PRESENT: SCUDDER, P.J., CENTRA, VALENTINO, WHALEN, AND MARTOCHE, JJ.
MEMORANDUM:
Petitioner filed a designating petition that purported to nominate him as the Independence Party's candidate for the office of Representative in Congress from the 23rd Congressional District of New York. After the New York State Board of Elections (Board) determined that the petition did not contain a sufficient number of valid signatures, petitioner commenced the instant proceeding to validate his designating petition. Supreme Court, after a hearing, granted the petition and ordered the Board to place petitioner's name on the ballot for the general congressional election on the Independence Party line. The court thereafter denied respondent Lori C. Gardner's motion to vacate that order, and she now appeals.
“An ‘appeal will be considered moot unless the rights of the parties will be directly affected by the determination of the appeal and the interest of the parties is an immediate consequence of the judgment’ ” ( Wisholek v. Douglas, 97 N.Y.2d 740, 742, 743 N.Y.S.2d 51, 769 N.E.2d 808, quoting Matter of Hearst Corp. v. Clyne, 50 N.Y.2d 707, 714, 431 N.Y.S.2d 400, 409 N.E.2d 876). Here, the general election at issue took place on November 6, 2012, and, in contrast to our authority to order a new primary election ( seeElection Law § 16–102[3]; Matter of Corrigan v. Board of Elections of Suffolk County, 38 A.D.2d 825, 826–827, 329 N.Y.S.2d 857,affd.30 N.Y.2d 603, 331 N.Y.S.2d 35, 282 N.E.2d 122), we lack the authority to “remove the successful candidate from office or order a new general election” (Matter of Hanington v. Coveney, 62 N.Y.2d 640, 641, 476 N.Y.S.2d 114, 464 N.E.2d 482;see Matter of Conroy v. Levine, 62 N.Y.2d 934, 935, 479 N.Y.S.2d 187, 468 N.E.2d 25;Matter of Uciechowski v.
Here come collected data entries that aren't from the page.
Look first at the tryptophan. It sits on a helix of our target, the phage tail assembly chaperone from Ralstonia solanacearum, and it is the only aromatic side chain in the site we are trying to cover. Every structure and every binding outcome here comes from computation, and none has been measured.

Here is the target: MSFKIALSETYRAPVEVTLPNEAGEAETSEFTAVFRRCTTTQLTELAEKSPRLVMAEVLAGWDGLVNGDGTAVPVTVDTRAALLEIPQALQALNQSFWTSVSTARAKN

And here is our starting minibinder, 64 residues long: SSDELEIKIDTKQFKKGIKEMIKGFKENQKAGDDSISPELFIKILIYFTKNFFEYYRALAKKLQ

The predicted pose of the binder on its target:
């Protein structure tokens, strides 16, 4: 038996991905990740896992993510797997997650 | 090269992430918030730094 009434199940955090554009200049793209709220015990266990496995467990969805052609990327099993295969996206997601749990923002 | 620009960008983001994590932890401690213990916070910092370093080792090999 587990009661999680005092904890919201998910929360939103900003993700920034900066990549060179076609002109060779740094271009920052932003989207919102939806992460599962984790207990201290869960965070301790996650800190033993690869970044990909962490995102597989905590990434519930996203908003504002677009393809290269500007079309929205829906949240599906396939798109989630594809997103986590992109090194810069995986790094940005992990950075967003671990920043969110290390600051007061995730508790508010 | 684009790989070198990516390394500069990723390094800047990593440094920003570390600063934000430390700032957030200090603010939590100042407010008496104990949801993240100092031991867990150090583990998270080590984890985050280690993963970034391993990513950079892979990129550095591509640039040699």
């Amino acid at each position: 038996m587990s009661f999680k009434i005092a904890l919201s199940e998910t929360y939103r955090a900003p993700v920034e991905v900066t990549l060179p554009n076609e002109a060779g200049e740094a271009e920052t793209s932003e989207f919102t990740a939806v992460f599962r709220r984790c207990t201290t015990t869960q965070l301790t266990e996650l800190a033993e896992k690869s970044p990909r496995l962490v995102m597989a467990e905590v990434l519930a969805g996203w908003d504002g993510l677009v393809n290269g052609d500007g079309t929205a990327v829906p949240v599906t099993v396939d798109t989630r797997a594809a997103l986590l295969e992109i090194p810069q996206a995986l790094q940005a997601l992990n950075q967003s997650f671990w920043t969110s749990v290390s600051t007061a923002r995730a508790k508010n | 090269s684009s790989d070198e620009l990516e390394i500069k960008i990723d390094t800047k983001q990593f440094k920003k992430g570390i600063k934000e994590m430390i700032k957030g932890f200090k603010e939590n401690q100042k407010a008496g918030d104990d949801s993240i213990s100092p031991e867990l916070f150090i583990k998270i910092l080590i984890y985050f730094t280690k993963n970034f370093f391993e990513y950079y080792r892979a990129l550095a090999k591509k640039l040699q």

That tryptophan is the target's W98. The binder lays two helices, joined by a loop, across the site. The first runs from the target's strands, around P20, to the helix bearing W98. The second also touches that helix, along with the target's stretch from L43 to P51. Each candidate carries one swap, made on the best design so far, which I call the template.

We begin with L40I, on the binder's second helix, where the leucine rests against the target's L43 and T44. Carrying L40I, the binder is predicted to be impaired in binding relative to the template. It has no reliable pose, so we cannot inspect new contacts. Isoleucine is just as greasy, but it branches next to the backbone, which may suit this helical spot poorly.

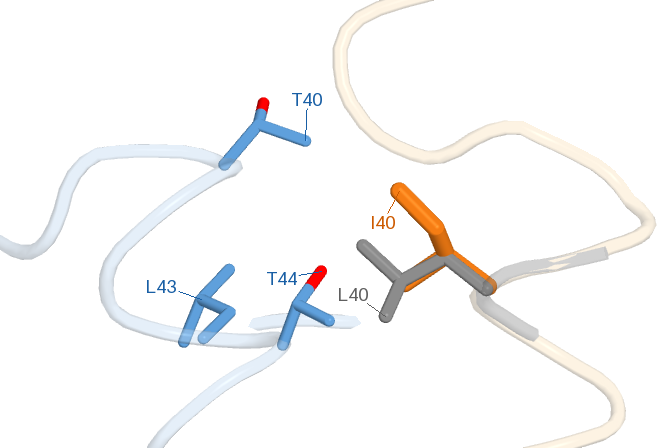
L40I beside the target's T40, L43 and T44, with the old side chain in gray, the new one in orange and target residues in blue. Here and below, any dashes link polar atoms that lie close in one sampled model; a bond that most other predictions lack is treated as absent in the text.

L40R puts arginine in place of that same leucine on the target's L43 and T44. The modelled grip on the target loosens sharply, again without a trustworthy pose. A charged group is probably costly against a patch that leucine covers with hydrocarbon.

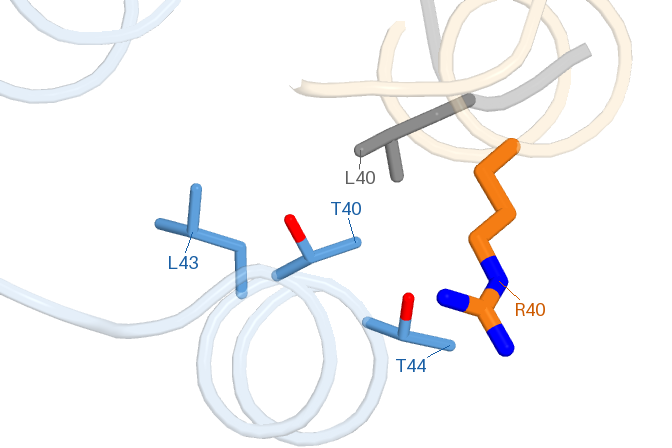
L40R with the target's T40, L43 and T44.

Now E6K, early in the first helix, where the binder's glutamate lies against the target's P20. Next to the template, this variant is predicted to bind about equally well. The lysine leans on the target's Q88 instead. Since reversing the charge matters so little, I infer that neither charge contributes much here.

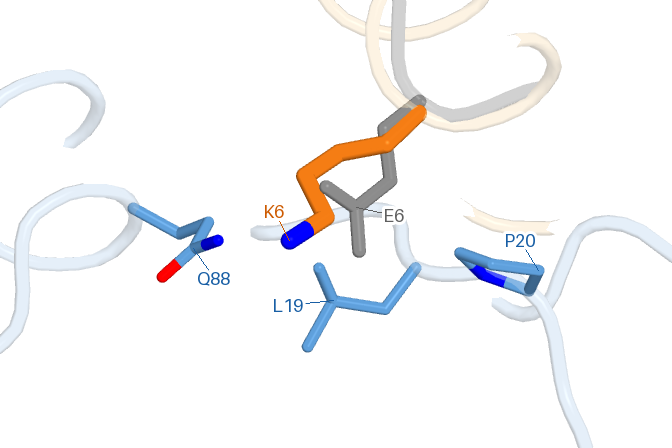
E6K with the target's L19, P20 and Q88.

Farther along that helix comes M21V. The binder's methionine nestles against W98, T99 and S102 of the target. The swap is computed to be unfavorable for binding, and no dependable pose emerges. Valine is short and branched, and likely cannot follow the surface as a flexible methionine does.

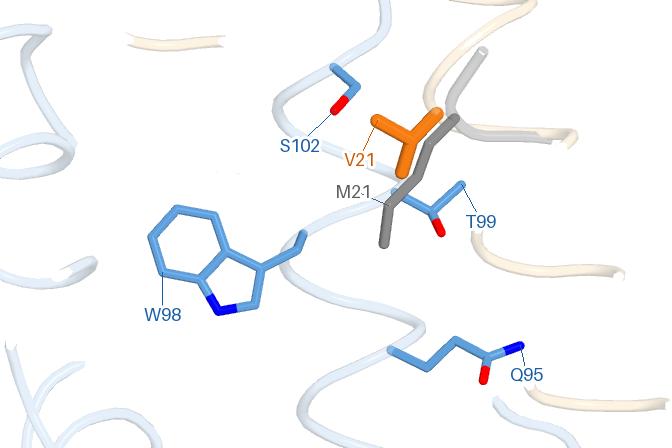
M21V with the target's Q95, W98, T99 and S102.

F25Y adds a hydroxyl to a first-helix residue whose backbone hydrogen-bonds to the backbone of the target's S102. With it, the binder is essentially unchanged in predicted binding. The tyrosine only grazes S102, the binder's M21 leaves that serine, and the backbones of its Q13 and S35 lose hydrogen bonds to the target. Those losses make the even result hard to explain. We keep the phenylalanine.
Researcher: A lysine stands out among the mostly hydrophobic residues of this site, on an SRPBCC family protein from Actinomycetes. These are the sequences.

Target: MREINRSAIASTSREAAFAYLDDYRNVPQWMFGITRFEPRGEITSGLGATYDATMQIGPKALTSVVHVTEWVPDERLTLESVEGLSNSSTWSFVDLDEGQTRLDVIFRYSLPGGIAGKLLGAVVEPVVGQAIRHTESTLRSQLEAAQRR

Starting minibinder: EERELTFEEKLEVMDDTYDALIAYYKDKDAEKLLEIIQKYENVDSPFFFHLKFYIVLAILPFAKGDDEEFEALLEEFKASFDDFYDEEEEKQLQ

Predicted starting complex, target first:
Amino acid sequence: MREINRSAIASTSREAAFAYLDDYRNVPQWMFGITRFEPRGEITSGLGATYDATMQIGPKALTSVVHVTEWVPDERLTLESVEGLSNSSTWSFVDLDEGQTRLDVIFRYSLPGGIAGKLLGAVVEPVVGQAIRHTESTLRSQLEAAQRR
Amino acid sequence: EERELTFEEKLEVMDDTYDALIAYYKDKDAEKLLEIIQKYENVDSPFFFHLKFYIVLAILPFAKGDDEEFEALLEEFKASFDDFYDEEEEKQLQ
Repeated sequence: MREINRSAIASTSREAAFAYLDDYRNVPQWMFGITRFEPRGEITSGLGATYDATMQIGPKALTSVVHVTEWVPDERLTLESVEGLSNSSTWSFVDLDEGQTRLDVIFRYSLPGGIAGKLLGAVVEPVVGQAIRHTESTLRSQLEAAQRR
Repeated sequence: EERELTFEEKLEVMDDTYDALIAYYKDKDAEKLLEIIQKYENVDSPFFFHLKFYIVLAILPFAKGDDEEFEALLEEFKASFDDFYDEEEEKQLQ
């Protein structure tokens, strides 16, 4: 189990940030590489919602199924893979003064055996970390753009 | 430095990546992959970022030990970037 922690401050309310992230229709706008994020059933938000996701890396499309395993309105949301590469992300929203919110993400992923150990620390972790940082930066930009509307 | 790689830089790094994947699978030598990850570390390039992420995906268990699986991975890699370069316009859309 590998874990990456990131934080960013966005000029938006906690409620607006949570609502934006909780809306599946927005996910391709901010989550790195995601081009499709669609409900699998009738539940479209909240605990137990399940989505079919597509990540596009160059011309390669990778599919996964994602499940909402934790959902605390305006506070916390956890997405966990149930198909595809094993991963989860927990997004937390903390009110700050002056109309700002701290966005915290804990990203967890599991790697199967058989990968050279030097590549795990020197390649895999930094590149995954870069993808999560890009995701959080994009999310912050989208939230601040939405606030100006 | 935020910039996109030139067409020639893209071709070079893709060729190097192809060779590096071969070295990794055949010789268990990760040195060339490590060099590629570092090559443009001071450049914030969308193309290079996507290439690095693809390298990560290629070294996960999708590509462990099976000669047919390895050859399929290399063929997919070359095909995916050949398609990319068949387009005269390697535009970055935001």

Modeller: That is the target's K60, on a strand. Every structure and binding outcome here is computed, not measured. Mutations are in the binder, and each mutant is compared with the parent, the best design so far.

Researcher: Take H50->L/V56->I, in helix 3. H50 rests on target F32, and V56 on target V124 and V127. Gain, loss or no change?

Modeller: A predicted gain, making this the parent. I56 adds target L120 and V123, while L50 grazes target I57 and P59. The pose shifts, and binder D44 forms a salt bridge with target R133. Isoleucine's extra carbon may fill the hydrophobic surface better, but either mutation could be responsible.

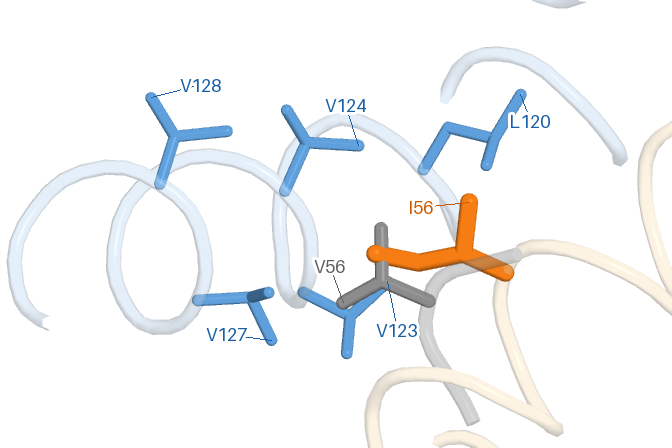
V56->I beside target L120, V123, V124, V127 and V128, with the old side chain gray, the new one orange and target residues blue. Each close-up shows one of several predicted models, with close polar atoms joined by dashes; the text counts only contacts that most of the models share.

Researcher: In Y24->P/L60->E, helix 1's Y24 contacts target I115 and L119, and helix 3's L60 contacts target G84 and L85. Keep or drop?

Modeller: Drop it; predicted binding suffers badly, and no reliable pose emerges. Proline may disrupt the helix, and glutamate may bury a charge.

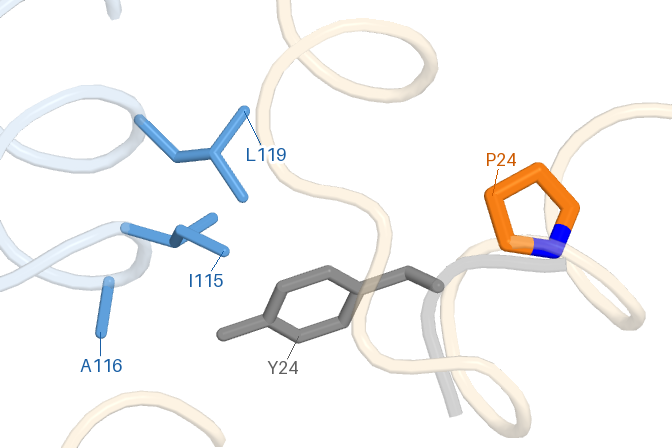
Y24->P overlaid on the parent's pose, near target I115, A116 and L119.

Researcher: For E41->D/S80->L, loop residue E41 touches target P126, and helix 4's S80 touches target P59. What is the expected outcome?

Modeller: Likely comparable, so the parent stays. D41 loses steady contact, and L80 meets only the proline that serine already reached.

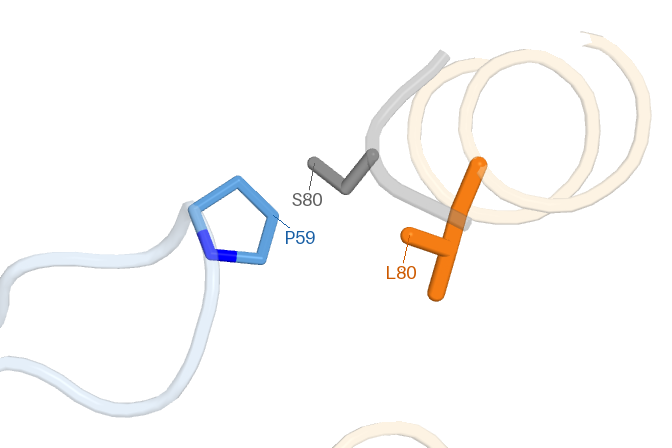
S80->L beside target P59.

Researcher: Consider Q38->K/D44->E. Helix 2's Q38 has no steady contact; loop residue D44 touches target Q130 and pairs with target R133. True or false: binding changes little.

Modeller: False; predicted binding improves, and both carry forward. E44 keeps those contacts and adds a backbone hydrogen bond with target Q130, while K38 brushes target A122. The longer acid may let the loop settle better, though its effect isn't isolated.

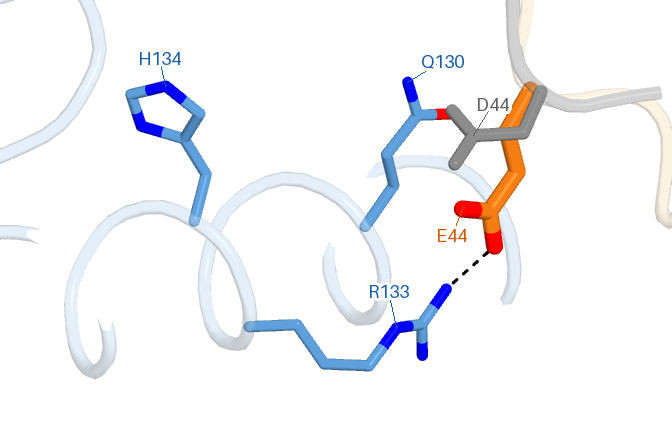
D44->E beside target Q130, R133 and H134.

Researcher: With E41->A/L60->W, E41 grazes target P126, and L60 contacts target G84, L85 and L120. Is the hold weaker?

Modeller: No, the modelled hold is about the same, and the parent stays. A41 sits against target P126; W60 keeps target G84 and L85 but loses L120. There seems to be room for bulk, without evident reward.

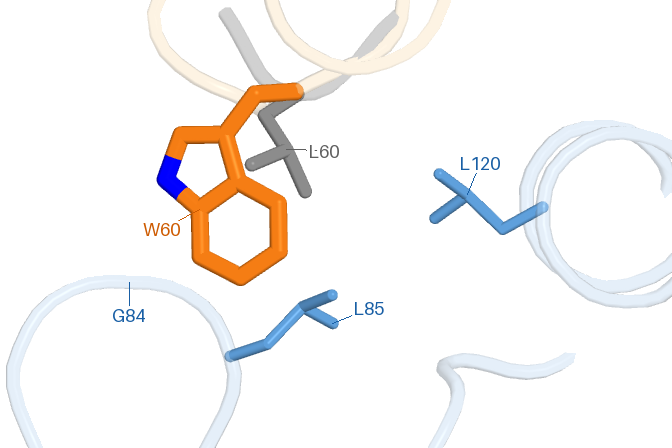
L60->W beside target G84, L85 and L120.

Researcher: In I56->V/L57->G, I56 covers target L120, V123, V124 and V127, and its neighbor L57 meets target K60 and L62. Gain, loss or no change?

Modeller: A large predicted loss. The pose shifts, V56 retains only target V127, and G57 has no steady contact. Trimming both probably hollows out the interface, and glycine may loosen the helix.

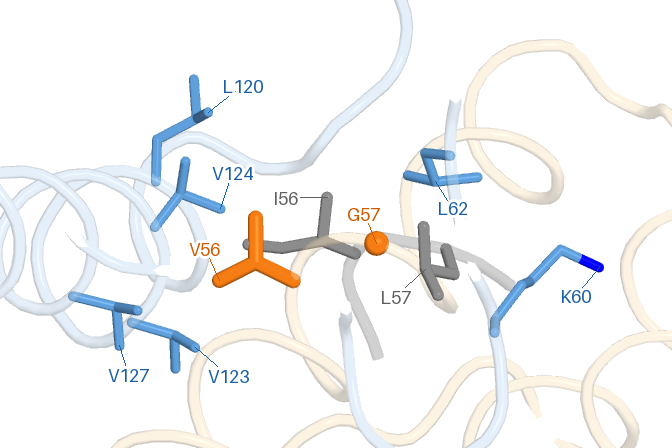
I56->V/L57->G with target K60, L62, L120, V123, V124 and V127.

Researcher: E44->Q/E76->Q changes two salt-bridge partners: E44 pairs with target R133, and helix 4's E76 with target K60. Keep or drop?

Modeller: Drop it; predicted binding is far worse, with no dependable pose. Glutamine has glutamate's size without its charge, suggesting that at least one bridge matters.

Hill, 205 A.D.2d 825, 825, 615 N.Y.S.2d 299). The appeal is therefore moot, and, inasmuch as the exception to the mootness doctrine is not implicated here, we dismiss the appeal ( see Hanington, 62 N.Y.2d at 641–642, 476 N.Y.S.2d 114, 464 N.E.2d 482;People ex rel. Geer v. Common Council of Troy, 82 N.Y. 575, 576;Uciechowski, 205 A.D.2d at 825, 615 N.Y.S.2d 299).
It is hereby ORDERED that said appeal is unanimously dismissed without costs.